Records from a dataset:
________________________________________
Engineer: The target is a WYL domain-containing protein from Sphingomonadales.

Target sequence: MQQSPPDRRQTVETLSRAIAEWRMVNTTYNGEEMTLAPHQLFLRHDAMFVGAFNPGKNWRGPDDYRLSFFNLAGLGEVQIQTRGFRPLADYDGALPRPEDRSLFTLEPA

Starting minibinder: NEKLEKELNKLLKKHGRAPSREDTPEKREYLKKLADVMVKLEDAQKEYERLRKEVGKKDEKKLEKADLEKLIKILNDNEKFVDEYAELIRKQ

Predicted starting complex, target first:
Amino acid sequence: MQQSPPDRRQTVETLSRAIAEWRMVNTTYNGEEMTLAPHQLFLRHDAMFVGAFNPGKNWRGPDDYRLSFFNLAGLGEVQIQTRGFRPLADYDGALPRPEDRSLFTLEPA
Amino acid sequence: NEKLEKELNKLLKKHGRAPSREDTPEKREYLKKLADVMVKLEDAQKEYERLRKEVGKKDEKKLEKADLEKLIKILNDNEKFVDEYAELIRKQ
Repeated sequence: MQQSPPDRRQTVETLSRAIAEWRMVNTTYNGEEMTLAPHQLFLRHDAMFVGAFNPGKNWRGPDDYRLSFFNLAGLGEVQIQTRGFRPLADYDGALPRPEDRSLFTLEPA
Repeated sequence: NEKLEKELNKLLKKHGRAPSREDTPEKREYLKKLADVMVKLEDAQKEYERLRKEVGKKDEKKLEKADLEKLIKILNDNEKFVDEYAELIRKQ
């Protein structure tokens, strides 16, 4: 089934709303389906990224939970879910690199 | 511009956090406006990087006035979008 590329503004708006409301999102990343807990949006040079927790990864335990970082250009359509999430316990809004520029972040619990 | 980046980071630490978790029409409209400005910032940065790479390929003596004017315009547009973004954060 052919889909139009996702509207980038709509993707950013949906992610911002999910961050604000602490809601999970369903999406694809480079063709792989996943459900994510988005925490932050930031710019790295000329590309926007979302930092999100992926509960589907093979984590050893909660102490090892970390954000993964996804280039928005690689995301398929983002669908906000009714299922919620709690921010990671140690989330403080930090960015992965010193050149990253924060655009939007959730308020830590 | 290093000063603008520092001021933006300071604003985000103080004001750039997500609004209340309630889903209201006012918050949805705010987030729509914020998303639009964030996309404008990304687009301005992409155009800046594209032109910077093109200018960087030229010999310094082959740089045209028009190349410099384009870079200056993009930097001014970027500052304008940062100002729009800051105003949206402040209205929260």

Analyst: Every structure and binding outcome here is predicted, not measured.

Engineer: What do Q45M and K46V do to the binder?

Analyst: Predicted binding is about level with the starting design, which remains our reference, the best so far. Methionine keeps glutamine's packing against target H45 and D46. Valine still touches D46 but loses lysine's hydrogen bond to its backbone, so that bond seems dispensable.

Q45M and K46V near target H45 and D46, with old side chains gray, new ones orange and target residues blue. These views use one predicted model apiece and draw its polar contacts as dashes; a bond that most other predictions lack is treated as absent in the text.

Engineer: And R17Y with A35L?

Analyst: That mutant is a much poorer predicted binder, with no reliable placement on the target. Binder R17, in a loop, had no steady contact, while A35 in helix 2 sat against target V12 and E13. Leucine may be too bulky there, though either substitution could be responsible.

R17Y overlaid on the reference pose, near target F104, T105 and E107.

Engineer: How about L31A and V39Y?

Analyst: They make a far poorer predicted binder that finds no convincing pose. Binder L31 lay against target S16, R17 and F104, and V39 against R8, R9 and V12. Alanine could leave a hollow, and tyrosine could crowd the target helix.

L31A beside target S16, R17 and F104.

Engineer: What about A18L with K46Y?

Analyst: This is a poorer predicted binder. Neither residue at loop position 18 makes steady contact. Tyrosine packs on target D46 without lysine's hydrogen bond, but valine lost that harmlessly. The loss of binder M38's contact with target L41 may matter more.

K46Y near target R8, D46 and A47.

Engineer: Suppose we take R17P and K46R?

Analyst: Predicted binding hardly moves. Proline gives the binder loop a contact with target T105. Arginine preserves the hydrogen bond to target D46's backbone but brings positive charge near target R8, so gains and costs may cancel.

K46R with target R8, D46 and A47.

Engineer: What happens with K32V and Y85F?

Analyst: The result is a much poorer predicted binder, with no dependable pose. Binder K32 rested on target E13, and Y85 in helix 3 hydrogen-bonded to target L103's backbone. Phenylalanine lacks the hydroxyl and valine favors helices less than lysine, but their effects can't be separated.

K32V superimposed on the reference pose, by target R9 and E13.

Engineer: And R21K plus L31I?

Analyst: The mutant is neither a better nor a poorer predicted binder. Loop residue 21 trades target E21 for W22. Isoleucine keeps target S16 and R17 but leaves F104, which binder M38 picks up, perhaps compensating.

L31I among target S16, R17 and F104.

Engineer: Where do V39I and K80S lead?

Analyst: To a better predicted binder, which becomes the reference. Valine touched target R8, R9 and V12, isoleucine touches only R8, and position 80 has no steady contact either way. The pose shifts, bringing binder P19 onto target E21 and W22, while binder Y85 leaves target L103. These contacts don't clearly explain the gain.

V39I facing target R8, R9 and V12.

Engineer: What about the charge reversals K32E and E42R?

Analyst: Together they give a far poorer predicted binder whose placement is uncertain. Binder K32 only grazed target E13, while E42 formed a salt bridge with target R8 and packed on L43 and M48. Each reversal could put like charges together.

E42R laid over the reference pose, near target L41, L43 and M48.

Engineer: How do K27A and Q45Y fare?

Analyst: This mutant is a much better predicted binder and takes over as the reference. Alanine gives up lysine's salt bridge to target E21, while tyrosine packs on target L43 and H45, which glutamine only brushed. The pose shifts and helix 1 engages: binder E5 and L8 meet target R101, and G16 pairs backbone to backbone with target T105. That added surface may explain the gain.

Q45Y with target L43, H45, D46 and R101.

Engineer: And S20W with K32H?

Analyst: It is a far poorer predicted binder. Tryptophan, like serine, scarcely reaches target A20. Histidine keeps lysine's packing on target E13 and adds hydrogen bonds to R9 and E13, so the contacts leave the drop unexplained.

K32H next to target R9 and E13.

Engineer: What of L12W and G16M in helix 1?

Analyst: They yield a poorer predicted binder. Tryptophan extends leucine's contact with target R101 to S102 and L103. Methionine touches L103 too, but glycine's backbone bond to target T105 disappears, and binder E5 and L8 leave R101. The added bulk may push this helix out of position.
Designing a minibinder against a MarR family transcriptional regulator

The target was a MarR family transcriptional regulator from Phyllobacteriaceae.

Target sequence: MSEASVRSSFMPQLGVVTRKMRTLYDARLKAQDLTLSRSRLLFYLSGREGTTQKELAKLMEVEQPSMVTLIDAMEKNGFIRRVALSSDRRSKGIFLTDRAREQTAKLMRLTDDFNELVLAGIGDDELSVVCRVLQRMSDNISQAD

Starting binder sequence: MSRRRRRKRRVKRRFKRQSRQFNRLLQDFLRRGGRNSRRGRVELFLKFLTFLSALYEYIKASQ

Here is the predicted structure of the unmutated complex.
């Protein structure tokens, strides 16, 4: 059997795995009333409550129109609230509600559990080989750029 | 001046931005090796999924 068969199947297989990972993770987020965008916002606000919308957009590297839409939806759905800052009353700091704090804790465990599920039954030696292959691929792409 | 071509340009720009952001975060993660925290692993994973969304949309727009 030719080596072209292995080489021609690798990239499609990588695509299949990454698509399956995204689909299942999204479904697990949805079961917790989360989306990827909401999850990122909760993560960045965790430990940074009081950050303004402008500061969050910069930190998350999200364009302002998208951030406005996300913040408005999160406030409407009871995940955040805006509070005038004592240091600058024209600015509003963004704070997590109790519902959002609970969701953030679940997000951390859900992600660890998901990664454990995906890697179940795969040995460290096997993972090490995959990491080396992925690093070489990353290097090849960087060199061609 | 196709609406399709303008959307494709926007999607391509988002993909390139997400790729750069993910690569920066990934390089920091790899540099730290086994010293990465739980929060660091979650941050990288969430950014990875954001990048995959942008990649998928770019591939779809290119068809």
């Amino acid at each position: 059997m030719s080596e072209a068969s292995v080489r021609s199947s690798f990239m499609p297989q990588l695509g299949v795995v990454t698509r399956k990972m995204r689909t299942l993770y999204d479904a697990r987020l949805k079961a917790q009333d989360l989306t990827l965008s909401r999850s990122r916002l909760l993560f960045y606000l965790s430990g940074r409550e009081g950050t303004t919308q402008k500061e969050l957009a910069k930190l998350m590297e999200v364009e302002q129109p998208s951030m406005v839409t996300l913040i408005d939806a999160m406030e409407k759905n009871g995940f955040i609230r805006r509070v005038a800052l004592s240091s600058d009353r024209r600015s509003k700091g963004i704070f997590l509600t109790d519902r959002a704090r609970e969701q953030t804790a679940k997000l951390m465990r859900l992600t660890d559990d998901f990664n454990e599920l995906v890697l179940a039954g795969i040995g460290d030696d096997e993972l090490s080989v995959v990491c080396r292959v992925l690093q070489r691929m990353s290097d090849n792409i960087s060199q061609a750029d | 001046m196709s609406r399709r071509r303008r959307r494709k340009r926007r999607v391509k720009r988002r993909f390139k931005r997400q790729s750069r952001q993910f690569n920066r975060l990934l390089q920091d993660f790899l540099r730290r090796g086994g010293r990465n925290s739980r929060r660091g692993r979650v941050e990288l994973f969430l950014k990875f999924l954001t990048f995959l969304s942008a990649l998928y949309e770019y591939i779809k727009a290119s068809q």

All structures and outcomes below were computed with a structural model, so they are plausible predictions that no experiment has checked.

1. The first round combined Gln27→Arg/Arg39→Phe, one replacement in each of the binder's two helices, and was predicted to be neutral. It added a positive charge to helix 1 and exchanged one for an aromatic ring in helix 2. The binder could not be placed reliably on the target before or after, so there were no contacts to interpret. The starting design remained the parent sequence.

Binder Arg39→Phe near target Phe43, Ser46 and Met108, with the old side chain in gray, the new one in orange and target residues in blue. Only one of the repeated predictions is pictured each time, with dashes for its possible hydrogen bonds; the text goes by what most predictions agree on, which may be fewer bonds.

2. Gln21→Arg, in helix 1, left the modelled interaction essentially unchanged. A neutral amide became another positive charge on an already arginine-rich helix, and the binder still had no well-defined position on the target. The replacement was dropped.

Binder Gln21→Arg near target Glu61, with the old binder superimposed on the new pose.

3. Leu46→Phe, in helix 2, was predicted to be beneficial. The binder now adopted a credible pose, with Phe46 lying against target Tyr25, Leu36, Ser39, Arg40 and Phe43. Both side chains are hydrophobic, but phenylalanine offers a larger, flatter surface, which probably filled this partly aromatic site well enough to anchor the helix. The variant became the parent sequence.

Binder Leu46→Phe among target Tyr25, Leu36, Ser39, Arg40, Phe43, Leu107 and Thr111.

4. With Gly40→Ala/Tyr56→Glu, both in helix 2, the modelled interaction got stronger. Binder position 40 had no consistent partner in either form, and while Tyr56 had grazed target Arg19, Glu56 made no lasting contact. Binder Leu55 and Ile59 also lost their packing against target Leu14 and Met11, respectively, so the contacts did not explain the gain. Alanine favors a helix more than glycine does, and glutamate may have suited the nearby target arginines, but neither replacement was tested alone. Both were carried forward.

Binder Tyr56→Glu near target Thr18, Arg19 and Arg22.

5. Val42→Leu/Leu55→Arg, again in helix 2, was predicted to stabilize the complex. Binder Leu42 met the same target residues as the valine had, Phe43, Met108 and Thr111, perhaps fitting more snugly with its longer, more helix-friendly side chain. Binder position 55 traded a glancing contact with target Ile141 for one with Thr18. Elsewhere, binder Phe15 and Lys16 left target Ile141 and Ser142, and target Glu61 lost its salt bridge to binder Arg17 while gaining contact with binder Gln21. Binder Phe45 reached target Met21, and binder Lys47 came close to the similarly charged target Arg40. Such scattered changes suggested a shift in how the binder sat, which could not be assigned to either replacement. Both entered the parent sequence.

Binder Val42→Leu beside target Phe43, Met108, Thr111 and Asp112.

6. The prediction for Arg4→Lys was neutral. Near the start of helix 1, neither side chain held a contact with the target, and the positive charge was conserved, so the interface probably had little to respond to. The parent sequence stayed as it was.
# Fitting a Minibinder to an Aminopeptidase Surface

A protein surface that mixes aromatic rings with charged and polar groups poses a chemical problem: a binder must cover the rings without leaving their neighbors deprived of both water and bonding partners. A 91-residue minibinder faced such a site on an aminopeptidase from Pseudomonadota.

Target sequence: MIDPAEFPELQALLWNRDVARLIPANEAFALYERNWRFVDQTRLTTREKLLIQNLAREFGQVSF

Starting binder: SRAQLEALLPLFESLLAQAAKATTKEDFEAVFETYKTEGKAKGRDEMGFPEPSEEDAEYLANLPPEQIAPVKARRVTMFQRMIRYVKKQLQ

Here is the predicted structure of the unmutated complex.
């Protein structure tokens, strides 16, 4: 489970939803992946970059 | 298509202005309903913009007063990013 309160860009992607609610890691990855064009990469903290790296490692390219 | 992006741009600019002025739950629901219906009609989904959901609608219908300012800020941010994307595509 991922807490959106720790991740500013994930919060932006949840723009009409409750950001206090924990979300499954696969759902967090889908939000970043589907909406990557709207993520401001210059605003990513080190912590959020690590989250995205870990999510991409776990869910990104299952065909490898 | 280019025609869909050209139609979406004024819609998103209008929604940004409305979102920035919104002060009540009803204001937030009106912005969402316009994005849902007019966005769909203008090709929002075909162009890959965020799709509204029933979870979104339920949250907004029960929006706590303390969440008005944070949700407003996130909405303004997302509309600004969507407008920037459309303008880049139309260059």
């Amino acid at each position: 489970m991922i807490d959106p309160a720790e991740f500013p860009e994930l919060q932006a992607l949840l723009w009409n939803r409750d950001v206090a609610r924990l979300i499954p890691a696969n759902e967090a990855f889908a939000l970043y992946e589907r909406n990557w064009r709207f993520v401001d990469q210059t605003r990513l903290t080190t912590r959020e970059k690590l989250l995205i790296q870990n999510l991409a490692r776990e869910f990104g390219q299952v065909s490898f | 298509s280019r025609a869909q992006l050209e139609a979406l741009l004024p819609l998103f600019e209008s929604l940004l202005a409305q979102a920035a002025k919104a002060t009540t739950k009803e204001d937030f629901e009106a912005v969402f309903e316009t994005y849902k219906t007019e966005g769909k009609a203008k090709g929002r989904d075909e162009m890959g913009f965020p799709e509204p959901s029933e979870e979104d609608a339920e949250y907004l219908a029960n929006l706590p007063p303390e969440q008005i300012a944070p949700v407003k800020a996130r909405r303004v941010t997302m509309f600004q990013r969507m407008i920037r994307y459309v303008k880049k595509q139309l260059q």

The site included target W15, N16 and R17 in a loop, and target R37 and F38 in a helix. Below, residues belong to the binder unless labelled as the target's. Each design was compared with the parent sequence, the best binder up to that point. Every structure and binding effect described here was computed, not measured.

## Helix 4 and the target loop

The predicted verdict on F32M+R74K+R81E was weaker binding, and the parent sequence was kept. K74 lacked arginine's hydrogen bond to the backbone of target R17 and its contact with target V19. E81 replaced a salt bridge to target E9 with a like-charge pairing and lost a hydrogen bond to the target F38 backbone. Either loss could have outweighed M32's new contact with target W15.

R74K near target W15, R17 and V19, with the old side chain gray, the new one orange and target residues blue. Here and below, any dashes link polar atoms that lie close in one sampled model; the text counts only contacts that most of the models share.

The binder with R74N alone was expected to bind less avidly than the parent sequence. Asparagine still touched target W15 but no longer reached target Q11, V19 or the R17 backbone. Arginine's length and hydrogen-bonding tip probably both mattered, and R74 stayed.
________________________________________
## What is expected
Could you write out, exactly as they stand, only the lines above that begin at the line with "Engineer: And R17Y with A35L?" and stop after the line with "Engineer: How about L31A and V39Y?"?

## Answer section
Engineer: And R17Y with A35L?

Analyst: That mutant is a much poorer predicted binder, with no reliable placement on the target. Binder R17, in a loop, had no steady contact, while A35 in helix 2 sat against target V12 and E13. Leucine may be too bulky there, though either substitution could be responsible.

R17Y overlaid on the reference pose, near target F104, T105 and E107.

Engineer: How about L31A and V39Y?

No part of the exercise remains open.